После ухода Алика я полистал тетрадь вундеркинда, испи­санную страница за страницей непонятными формулами, и вы­шел во двор. Давно я уже не слышал такой тишины. Негромкий ровный рокот Куры только подчеркивал ее. Старик сторож предложил свежего чая, но я отказался и, поблагодарив, вышел

на улицу.

Уже стемнело. При встрече с кем-нибудь можно было остать­ся неузнанным. Садами, мимо деревянных домов с черепичными крышами, сохранившихся только в этой, прибрежной части го­рода, я вышел к подножию горы, к дому, где родился и вырос.

На калитке висел замок, собственноручно повешенный мною три года назад. Слабого вечернего света хватало, чтобы разгля­деть небольшой, заросший сорной травой дворик и окно старень­кого домика, заколоченное в день моего торопливого отъезда... Я пошел дальше. Тремя кварталами ниже жил человек — един­ственный, кто мог помочь мне в создавшейся ситуации. Не бескорыстно, конечно... На альтруистические поступки он был не способен, это выяснилось еще в школе, когда он, учась в де­сятом классе, продавал нам, пятиклассникам, фотографии соб­ственного производства по такой цене, что мы месяцами ходили у него в должниках.

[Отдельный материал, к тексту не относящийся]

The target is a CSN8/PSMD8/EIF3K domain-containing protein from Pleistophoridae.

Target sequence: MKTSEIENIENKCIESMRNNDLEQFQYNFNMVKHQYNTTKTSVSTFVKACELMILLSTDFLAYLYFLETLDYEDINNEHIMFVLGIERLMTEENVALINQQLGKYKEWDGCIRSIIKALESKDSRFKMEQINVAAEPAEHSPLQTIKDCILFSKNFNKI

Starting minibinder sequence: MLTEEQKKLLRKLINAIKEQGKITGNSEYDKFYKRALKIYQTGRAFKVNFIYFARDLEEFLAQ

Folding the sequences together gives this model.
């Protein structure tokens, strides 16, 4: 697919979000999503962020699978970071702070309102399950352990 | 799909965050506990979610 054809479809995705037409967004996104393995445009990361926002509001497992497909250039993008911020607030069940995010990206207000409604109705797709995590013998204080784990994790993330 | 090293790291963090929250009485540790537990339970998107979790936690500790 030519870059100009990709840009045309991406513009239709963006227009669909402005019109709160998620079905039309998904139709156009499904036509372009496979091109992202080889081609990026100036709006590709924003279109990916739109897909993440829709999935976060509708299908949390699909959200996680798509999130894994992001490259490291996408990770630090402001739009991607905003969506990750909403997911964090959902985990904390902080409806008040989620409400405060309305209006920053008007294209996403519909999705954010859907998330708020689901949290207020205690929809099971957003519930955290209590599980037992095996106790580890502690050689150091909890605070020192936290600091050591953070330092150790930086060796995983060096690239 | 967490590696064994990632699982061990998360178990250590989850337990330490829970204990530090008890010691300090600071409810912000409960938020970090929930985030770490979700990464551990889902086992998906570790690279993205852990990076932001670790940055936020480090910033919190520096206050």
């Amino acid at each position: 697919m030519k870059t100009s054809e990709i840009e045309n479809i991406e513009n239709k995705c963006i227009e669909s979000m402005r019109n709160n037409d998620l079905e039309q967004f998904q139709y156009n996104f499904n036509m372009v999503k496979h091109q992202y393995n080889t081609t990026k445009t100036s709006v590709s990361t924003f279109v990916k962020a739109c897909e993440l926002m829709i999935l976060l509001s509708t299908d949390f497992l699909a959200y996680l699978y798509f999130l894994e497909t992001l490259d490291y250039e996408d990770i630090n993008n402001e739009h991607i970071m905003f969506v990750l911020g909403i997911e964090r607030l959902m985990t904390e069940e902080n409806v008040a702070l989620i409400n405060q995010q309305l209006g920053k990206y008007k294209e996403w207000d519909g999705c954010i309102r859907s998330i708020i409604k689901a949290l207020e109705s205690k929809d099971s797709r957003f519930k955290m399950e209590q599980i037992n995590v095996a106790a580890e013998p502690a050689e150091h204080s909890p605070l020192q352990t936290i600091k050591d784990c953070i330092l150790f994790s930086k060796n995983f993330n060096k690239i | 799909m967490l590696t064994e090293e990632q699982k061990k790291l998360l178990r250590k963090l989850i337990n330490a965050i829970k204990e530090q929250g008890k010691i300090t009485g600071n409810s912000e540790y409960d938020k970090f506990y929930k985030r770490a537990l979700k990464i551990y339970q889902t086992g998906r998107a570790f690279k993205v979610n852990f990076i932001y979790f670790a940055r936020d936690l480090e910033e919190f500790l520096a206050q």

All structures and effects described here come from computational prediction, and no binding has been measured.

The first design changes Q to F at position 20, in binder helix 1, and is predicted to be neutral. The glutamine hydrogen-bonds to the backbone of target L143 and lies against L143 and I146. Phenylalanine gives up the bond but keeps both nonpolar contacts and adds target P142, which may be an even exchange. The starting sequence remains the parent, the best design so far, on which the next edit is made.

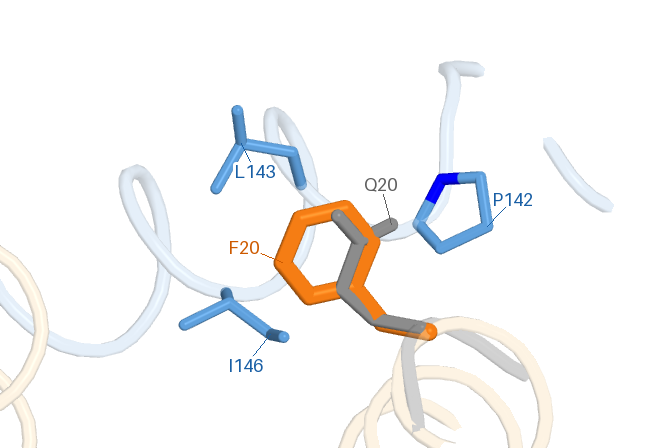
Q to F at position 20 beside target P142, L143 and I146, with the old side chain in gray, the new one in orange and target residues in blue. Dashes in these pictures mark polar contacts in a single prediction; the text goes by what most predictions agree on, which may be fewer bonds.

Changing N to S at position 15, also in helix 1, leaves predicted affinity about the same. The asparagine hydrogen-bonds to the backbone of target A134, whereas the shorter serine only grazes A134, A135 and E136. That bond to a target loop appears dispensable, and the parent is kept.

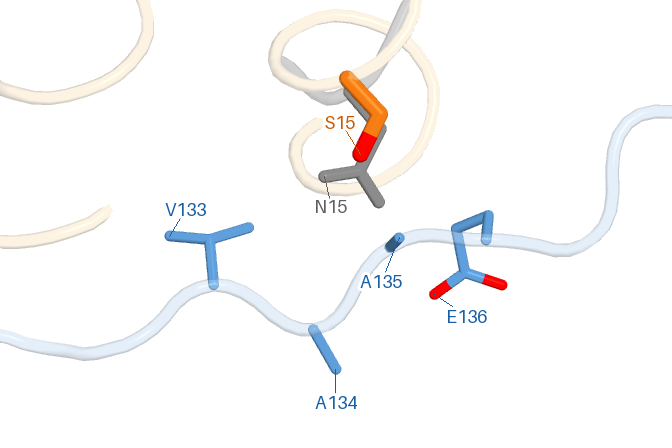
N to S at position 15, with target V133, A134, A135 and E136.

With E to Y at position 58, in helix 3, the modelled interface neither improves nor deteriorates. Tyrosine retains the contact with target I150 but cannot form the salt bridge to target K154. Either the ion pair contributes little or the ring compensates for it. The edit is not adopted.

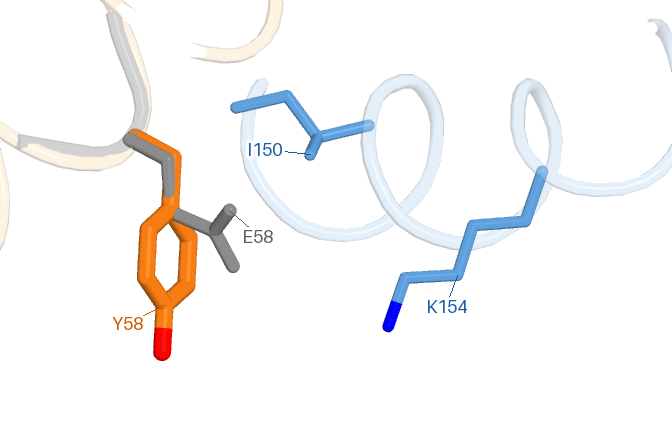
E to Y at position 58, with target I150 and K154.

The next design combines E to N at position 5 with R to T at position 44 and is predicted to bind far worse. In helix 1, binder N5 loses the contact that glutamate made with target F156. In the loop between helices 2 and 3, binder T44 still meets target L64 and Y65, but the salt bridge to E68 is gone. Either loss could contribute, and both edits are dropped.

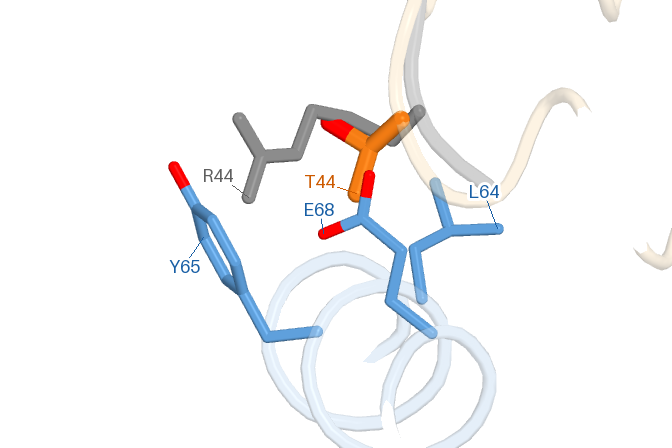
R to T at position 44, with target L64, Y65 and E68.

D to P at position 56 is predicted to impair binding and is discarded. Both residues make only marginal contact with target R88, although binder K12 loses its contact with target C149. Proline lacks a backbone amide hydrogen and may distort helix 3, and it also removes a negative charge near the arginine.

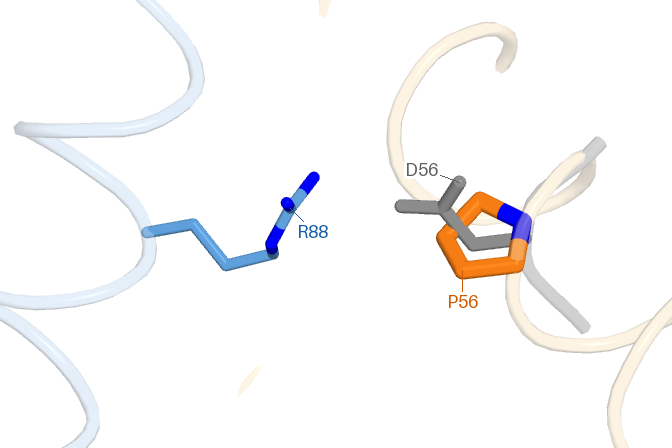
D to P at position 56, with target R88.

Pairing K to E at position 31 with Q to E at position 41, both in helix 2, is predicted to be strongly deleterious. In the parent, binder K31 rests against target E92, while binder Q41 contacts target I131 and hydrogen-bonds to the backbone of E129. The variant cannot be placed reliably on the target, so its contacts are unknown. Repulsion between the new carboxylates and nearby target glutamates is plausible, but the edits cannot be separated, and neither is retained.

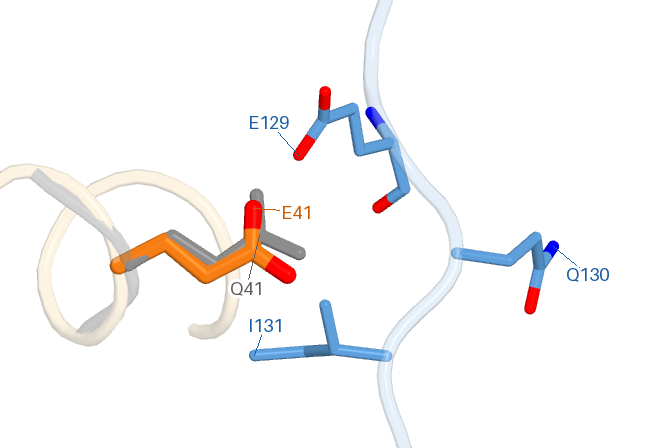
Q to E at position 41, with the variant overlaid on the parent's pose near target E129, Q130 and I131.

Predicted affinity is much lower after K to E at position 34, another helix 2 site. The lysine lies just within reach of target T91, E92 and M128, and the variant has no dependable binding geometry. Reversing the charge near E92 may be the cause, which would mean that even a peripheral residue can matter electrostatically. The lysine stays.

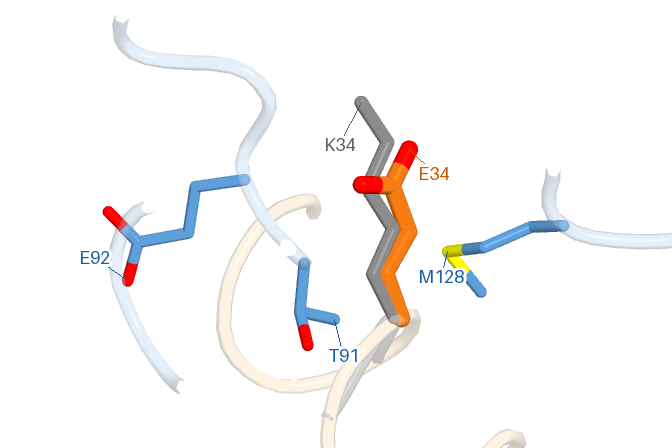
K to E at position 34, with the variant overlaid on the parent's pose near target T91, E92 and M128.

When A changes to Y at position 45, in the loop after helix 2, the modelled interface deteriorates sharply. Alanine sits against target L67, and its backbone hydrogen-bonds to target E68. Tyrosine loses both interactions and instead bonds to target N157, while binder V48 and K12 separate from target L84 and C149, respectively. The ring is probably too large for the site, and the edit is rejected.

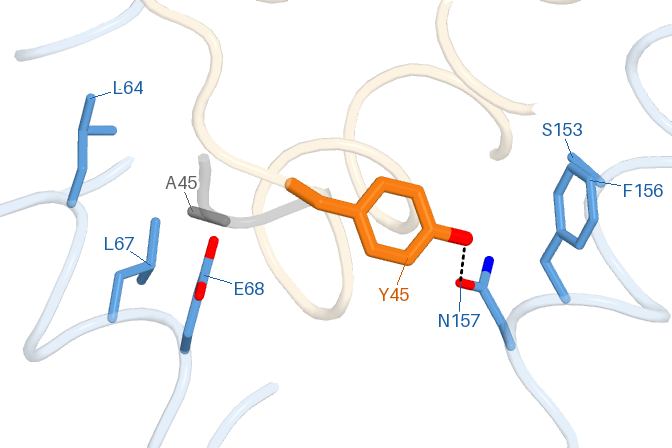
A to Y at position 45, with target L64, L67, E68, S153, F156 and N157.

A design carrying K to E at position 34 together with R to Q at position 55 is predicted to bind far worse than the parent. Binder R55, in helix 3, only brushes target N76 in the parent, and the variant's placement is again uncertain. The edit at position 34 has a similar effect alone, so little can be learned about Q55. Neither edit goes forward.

Еще в школе он был совершенно седым и почти квадратным иэ-за очень коротких ног. Первый разряд по гимнастике все еще красовался на его груди рядом со значком победителя соцсорев­нования. Уже начав с ним разговор, я вспомнил, что три года назад, когда я приезжал на похороны матери, он работал в тор­ге. Он сам мне об этом сказал, когда вернулись с кладбища, отозвал меня в сторону и предложил продать ему дом. С соот­ветствующими моменту скорбными интонациями, естественно...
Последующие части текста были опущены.